The textbook also provides an appendix that is extremely useful in the classroom, providing the relevant aspects of Title VII of the Civil Rights Act of 1964, the Equal Employment Opportunity Commission Notice 915.002, (which provides the EEOC interpretation of sexual harassment law after the 1998 Supreme Court decisions), and the 1990 EEOC Guidelines. The text of the Michigan and Wisconsin Speech Codes, which is the subject of one of the case studies, would also have been a welcome addition to the Appendix.

 

Part 2 provides three case studies, “The Clarence Thomas Confirmation Hearings: The Awakening of America to the Issue of Sexual Harassment,” “Taking the Science Out of Decision Making: Sexual Harassment Policy and Human Resource Management,” and “Sexual Harassment and Free Speech:  The Lessons of the Campus Speech Code Controversies.” The third case study on campus speech codes raises the issues of sexual harassment and free speech, and is the strongest of the three case studies. This case study generally contributes to the strength of the book in bringing forth free speech policy issues.

 

While the book is strong overall, the case studies (Part 2) miss an opportunity to ground the policy issues that are raised throughout the book in social context. In particular, the second of Weizer’s case studies rightly addresses managerial decision-making regarding sexual harassment. He concludes that because of the law, as applied by the courts, managers are left with little option other than reacting in the harshest possible manner (pp.163-4). Weizer does not provide data regarding managerial decisionmaking, but one might imagine that well-advised corporations are taking plenty of “preventive and corrective” action. Weizer’s antidotal evidence for the policy positions he raises is compelling, but the book would be strengthened if supported by social science research, and expanded beyond his stated problem of how to address the increase in sexual harassment claims.

 

Another issue elicited by the case studies is that of internal dispute resolution, and the role of employers in implementing sexual harassment law. Inexplicably, the author discounts the importance of the affirmative defense for employers set forth in the 1998 Supreme Court cases of BURLINGTON INDUSTRIES v. KIMBERLY B. ELLERTH, and FARAGHER v. CITY OF BOCA RATON.  (Indeed, FARAGHER is left out of the otherwise comprehensive Part 1).[1]   Thus, most potential plaintiffs must notify their employers of the sexual harassment and try to resolve the dispute within the organization’s specified procedures, or they risk an affirmative defense in court. The ELLERTH and FARAGHER package completely changed sexual harassment litigation, providing employers with the strategic opportunity and power to force potential plaintiffs to address sexual harassment issues in-house, and provided a much-desired pathway to liability avoidance. Given the reduction in legal uncertainty in the field of sexual harassment and the increase in bureaucratic regulation over sexual harassment disputes, the book does not move beyond the sexual harassment issues of the late 1990s, perhaps leaving an opening for classroom discussion.

 

The issues that the text most aptly raises, those of free speech, are relevant and important. Despite the desire for more, the textbook does an excellent job bringing to the forefront many of the policy issues involved in addressing the issues of sexual harassment claims.

 

CASE REFERENCES

 

BURLINGTON INDUSTRIES v. KIMBERLY B. ELLERTH, 524 U.S. 742 (1998).
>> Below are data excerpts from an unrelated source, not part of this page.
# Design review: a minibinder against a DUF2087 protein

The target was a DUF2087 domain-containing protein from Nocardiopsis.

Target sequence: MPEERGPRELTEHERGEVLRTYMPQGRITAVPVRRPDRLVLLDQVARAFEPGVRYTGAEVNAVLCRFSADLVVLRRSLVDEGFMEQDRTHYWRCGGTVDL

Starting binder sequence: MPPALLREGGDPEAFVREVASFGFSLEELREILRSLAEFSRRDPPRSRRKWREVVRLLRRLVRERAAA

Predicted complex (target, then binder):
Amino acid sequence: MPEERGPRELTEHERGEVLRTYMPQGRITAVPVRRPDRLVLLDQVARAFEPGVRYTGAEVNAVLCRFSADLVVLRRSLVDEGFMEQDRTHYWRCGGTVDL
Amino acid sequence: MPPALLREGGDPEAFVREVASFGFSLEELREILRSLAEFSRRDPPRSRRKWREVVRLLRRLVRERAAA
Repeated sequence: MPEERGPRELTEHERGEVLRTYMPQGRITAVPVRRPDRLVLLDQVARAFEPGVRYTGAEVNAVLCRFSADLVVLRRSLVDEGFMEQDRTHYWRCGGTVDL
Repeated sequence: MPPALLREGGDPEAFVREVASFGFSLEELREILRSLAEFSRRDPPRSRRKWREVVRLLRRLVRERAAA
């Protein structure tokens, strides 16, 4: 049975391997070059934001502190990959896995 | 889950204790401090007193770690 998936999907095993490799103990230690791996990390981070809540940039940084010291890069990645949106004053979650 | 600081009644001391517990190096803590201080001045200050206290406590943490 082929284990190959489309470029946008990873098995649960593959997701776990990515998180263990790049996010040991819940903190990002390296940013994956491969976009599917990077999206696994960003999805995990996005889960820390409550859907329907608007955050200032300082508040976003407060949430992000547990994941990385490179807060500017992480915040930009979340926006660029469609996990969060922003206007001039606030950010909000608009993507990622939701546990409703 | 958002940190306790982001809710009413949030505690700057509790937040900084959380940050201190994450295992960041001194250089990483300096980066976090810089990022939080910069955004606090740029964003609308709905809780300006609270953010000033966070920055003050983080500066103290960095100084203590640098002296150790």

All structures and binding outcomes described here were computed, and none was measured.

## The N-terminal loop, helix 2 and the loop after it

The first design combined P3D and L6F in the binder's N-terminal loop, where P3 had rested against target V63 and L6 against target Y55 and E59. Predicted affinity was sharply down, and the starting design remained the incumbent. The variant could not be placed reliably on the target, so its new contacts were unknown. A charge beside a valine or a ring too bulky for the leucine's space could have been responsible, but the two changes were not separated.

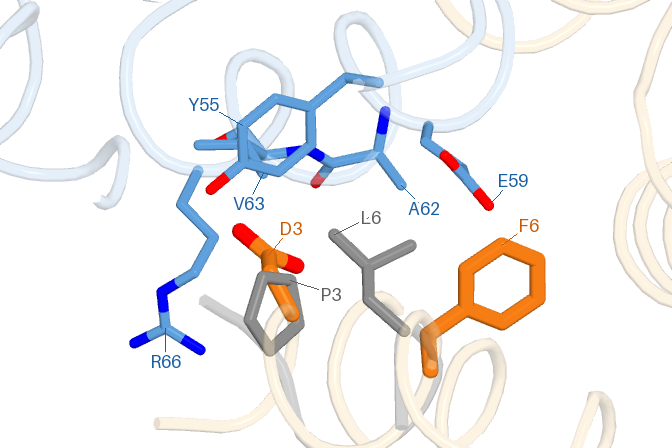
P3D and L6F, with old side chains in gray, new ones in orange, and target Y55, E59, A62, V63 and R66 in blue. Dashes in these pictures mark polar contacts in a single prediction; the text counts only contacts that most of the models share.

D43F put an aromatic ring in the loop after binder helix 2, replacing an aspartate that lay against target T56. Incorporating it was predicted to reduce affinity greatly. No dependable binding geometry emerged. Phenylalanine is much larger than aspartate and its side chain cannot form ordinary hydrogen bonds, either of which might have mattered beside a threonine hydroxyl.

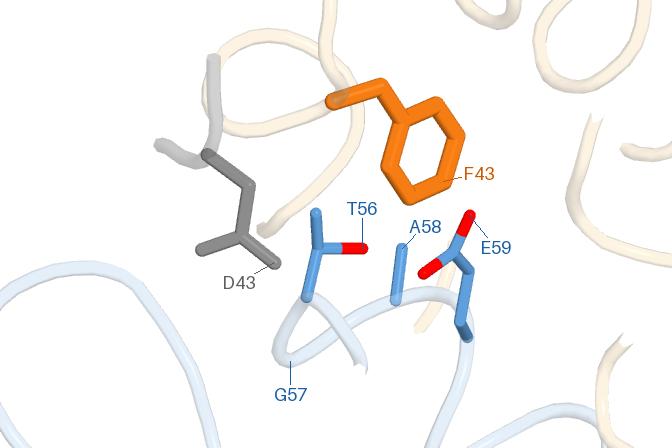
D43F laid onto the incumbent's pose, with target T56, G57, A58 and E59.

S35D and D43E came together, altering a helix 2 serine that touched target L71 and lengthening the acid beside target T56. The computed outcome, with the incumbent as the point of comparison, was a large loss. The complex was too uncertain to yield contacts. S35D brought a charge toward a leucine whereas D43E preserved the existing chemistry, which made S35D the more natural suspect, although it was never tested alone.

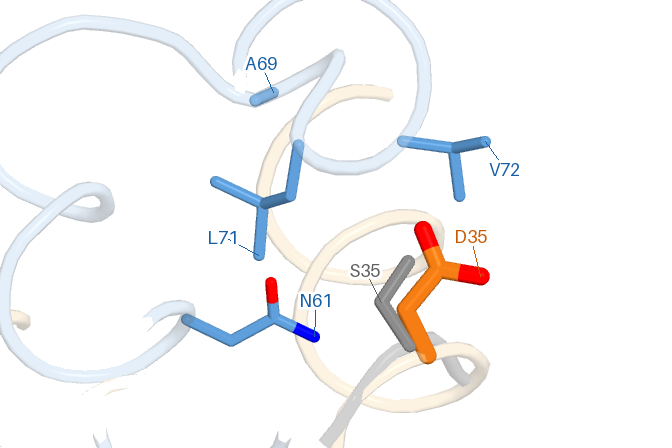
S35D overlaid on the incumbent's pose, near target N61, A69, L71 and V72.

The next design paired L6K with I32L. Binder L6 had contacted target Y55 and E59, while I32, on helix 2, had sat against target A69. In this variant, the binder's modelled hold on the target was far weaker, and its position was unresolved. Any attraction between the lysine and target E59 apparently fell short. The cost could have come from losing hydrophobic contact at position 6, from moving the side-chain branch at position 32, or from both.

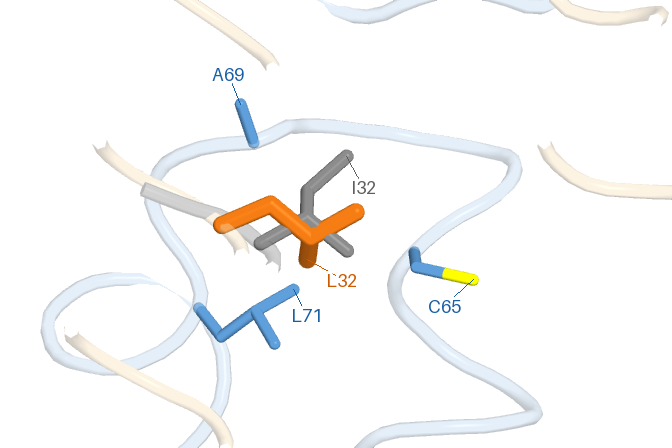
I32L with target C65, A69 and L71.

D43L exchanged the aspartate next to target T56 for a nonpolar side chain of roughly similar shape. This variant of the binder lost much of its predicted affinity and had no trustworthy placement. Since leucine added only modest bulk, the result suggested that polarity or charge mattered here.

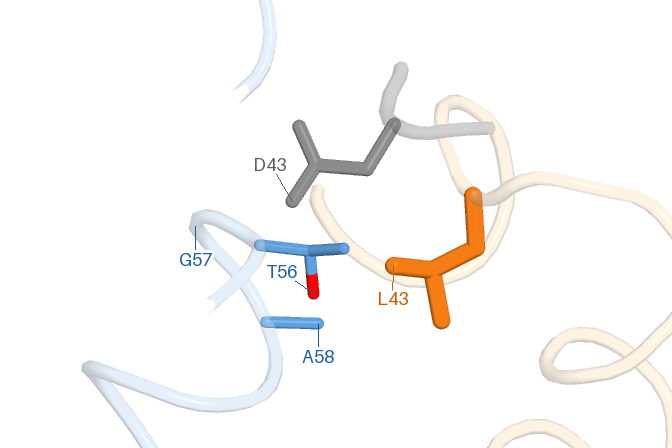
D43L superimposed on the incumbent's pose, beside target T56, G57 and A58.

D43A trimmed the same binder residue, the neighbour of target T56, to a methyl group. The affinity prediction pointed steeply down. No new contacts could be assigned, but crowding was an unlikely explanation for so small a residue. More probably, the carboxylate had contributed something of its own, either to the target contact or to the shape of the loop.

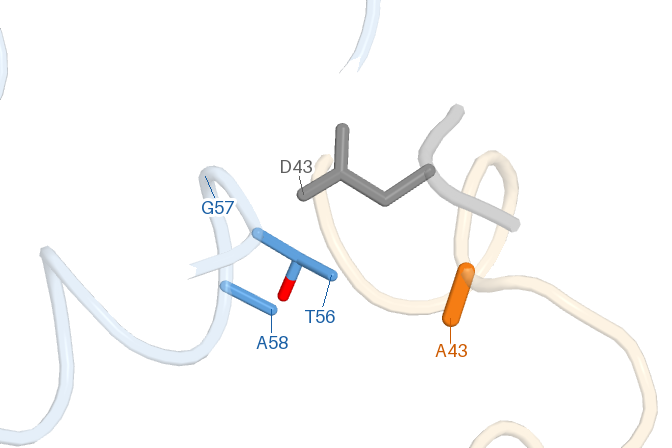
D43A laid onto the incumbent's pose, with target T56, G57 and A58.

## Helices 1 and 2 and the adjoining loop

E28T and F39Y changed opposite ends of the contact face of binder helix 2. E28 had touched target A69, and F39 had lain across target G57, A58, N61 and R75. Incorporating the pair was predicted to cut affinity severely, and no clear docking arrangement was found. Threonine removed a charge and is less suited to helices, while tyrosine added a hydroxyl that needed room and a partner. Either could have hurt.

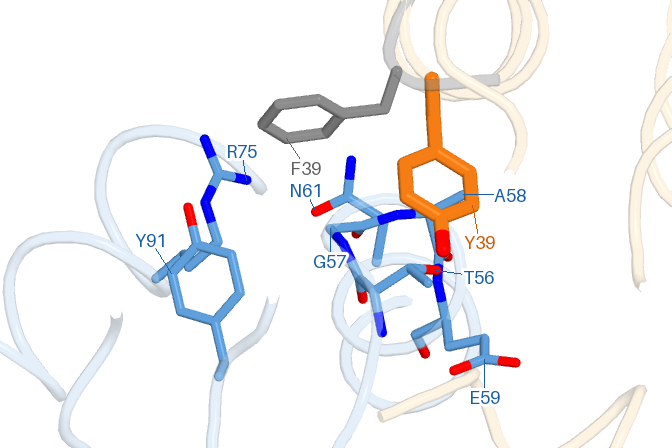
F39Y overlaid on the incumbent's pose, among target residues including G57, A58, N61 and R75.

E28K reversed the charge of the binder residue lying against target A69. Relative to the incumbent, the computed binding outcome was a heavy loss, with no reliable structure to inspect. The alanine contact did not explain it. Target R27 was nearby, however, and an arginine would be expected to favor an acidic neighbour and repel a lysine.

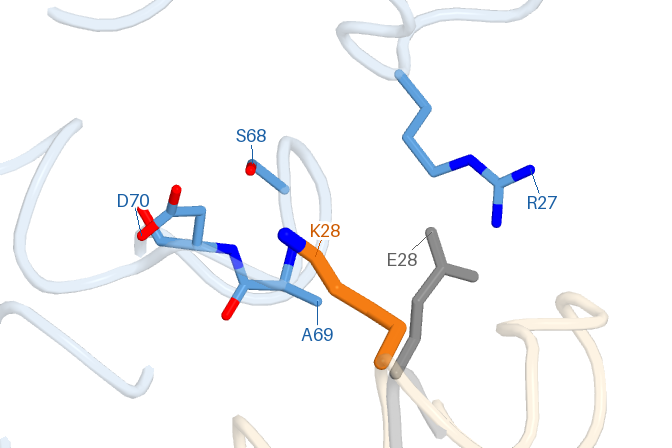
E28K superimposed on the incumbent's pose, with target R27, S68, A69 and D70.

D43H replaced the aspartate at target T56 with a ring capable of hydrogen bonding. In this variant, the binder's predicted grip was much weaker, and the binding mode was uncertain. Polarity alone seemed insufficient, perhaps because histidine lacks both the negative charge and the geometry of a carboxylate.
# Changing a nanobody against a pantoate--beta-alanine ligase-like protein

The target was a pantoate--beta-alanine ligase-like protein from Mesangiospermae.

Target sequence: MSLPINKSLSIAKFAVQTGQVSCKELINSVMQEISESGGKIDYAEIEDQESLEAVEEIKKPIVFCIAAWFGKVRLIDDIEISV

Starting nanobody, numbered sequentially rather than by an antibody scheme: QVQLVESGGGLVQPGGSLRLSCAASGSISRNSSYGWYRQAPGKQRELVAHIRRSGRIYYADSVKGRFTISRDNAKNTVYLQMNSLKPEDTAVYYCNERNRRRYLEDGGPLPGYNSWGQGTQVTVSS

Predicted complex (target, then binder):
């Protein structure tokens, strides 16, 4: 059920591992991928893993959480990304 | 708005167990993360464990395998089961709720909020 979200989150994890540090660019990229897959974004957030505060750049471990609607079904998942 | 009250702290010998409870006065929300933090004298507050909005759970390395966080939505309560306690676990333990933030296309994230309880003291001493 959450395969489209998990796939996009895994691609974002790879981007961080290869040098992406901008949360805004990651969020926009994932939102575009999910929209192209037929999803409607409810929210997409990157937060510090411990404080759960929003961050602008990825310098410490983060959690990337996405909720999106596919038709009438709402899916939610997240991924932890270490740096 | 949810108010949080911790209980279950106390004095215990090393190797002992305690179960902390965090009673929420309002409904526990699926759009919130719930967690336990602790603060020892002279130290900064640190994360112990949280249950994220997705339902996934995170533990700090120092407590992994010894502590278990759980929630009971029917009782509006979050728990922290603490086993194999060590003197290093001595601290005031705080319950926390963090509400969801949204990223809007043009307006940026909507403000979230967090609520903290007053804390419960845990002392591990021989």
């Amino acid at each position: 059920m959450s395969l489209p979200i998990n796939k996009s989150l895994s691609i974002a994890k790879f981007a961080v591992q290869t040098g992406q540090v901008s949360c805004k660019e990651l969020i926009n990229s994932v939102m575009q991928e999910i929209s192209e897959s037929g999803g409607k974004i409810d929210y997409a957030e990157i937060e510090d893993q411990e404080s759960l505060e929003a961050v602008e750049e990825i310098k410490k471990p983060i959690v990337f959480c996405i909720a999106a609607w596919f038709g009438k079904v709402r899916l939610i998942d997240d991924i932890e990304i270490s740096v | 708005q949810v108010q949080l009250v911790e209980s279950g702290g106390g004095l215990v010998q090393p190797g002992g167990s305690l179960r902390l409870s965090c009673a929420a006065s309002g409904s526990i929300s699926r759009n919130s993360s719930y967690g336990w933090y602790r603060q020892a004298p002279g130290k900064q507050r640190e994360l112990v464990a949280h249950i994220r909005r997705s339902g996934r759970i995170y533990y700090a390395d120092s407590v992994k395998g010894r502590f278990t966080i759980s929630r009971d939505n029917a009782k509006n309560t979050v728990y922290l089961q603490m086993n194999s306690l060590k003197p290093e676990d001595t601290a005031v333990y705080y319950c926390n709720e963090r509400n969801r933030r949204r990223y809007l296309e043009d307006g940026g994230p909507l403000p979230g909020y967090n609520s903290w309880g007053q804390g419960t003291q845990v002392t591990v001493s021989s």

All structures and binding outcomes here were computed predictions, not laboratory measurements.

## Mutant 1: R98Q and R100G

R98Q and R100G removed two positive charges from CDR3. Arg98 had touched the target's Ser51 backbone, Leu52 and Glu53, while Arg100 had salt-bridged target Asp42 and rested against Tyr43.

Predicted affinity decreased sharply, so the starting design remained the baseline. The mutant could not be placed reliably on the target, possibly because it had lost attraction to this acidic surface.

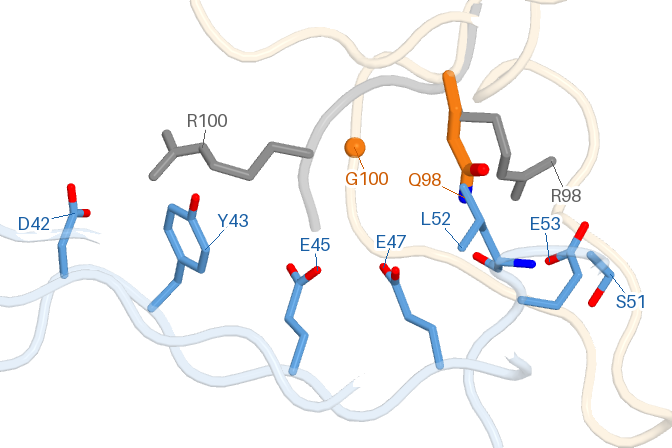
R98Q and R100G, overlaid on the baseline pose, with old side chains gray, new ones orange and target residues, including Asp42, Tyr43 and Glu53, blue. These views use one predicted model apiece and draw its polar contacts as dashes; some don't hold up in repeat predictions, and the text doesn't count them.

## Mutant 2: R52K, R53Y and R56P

CORNE v. BAUSCH AND LOMB, INC , 390 F.Supp. 161 (D.C. AZ. 1975).

FARAGHER v. CITY OF BOCA RATON, 118 U.S. 2275 (1998).


 


[1] The affirmative defense has two parts: First, employers must show that they exercised reasonable care to prevent and correct promptly any sexually harassing behavior. Second, the employer must show that the victim unreasonably failed to take advantage of any preventive or corrective opportunities provided by the employer or to avoid harm.